── Input data

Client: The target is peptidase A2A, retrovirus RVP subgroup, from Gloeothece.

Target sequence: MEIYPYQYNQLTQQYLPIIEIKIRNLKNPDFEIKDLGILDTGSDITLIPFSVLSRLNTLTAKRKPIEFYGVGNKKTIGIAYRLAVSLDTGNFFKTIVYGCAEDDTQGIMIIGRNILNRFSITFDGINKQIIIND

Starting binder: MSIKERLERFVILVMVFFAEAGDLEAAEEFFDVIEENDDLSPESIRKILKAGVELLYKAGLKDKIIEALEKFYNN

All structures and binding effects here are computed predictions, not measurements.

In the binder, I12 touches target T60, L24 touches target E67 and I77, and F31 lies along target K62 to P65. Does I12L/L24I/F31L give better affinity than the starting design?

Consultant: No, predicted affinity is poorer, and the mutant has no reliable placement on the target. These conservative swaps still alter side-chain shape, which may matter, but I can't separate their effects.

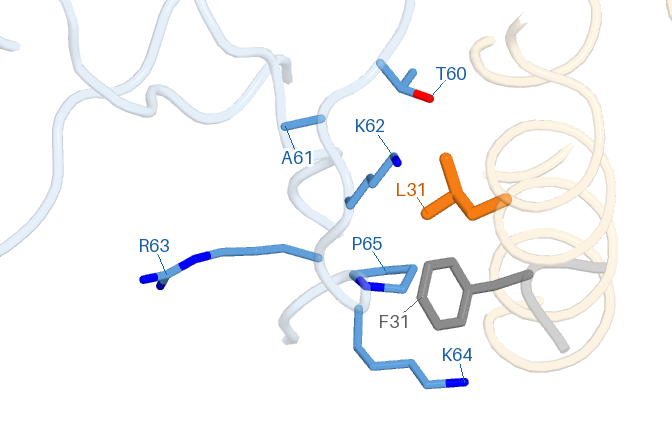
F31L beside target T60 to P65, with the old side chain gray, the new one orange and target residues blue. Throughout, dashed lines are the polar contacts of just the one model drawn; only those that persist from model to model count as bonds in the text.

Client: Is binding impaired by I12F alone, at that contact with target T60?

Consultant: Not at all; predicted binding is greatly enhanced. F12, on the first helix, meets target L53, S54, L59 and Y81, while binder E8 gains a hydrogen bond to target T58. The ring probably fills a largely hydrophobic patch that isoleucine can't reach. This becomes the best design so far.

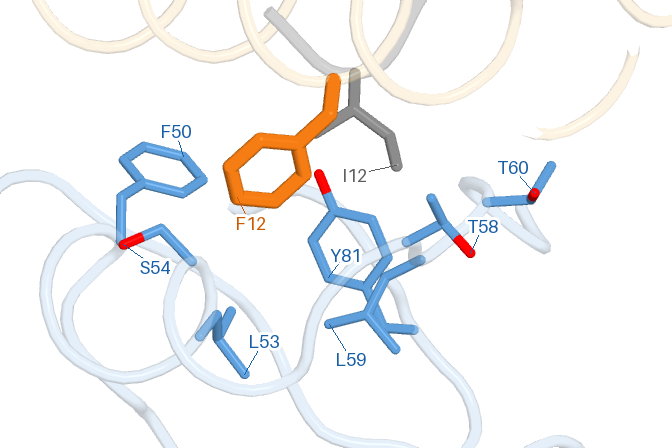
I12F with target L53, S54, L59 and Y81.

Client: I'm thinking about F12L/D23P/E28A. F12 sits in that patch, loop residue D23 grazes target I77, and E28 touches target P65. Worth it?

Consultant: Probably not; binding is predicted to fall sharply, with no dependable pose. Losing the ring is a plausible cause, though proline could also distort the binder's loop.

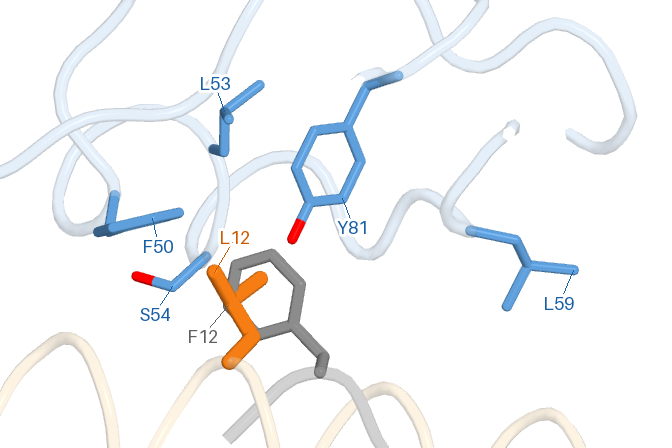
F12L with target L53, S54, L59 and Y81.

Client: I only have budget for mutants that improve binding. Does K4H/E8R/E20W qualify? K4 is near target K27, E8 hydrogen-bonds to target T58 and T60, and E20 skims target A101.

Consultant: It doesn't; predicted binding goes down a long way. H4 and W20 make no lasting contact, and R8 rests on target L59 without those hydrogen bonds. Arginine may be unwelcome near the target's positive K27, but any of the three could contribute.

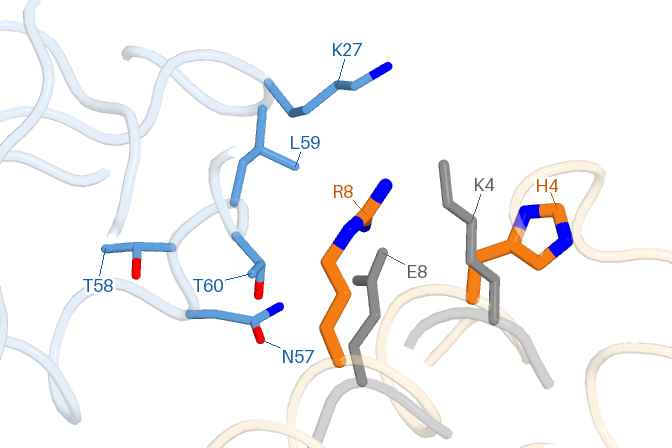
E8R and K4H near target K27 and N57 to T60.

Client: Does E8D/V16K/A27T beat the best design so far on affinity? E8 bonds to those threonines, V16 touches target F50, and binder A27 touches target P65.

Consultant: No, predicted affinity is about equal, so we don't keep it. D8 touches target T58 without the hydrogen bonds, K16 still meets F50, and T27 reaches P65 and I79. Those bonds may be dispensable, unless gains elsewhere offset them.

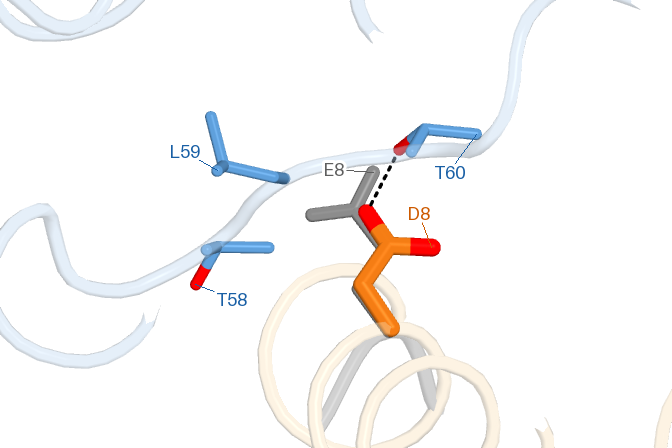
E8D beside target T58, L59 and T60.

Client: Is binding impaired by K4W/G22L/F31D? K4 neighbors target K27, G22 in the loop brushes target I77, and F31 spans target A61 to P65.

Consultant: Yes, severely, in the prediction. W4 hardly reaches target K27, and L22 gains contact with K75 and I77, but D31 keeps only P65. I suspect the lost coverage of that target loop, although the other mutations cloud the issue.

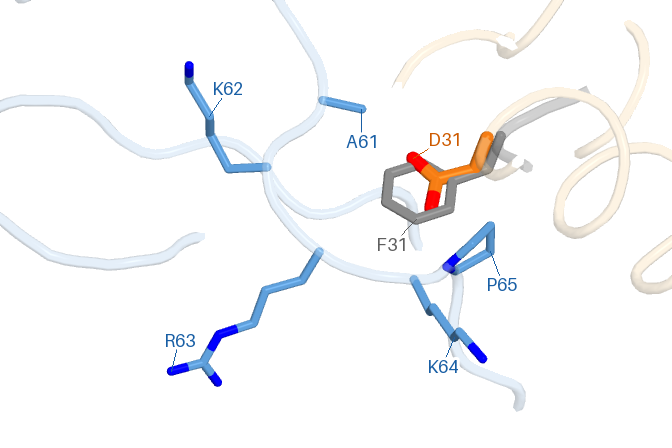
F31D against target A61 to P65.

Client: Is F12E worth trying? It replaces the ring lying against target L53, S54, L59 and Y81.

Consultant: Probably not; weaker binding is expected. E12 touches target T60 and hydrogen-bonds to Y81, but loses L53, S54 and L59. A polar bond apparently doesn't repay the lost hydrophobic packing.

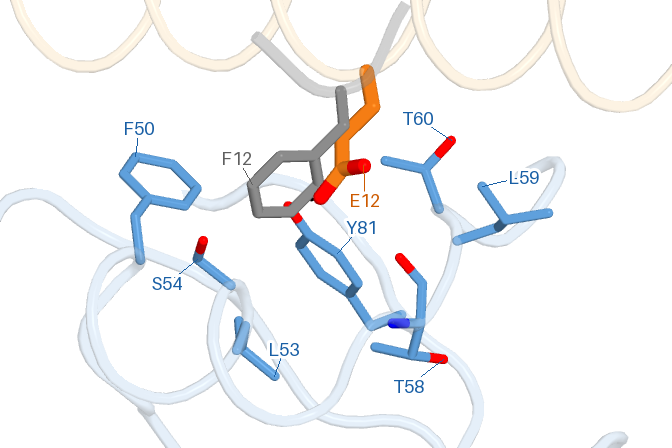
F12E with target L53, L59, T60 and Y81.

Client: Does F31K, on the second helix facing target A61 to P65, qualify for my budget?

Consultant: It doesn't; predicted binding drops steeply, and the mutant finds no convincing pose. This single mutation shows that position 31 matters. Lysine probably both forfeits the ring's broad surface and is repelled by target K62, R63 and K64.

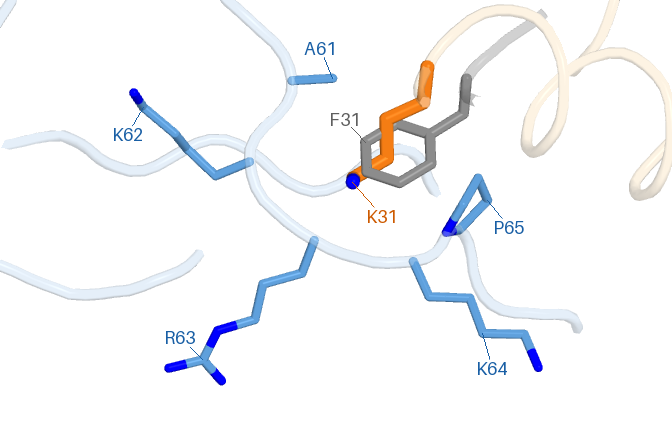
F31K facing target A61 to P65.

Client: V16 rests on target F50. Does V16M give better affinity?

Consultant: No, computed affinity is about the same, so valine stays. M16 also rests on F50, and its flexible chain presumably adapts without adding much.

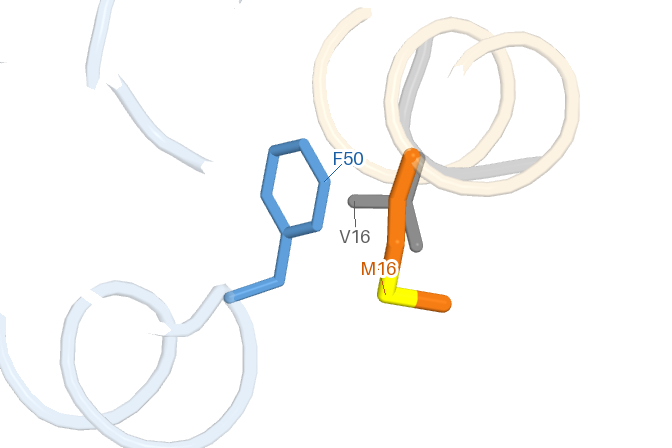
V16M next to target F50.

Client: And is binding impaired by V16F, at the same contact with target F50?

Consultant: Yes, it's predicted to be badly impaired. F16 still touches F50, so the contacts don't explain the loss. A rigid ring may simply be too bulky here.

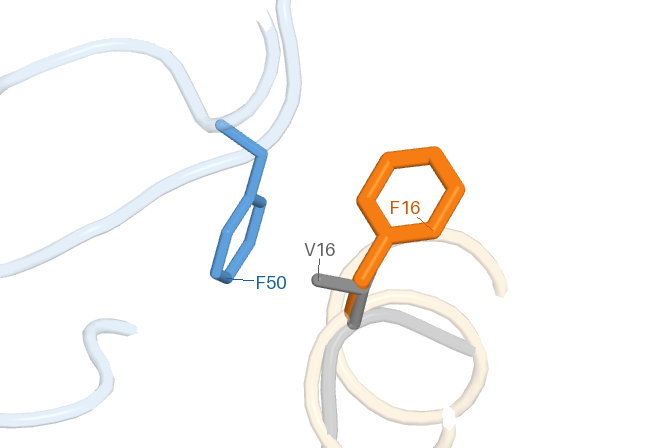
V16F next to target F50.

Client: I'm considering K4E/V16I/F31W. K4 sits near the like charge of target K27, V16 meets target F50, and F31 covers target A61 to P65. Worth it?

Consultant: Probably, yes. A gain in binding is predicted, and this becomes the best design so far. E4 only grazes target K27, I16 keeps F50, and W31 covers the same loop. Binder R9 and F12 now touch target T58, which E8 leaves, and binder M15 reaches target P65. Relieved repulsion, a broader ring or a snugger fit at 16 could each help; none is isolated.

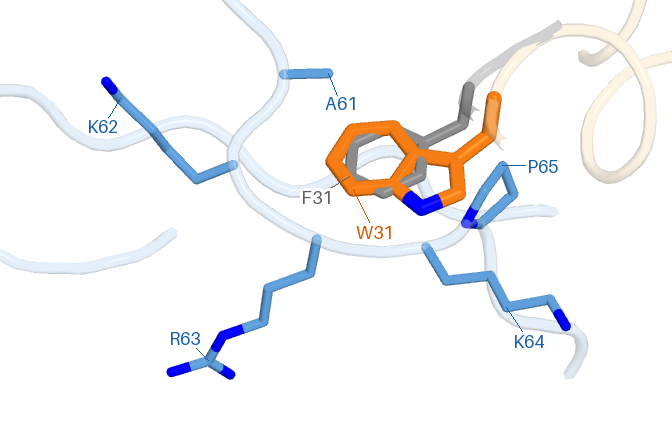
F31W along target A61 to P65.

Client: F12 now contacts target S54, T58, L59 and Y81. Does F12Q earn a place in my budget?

────

Look over the records. Copy the lines that include the word "still".

Consultant: No, predicted affinity is poorer, and the mutant has no reliable placement on the target. These conservative swaps still alter side-chain shape, which may matter, but I can't separate their effects.
Consultant: No, predicted affinity is about equal, so we don't keep it. D8 touches target T58 without the hydrogen bonds, K16 still meets F50, and T27 reaches P65 and I79. Those bonds may be dispensable, unless gains elsewhere offset them.
Consultant: Yes, it's predicted to be badly impaired. F16 still touches F50, so the contacts don't explain the loss. A rigid ring may simply be too bulky here.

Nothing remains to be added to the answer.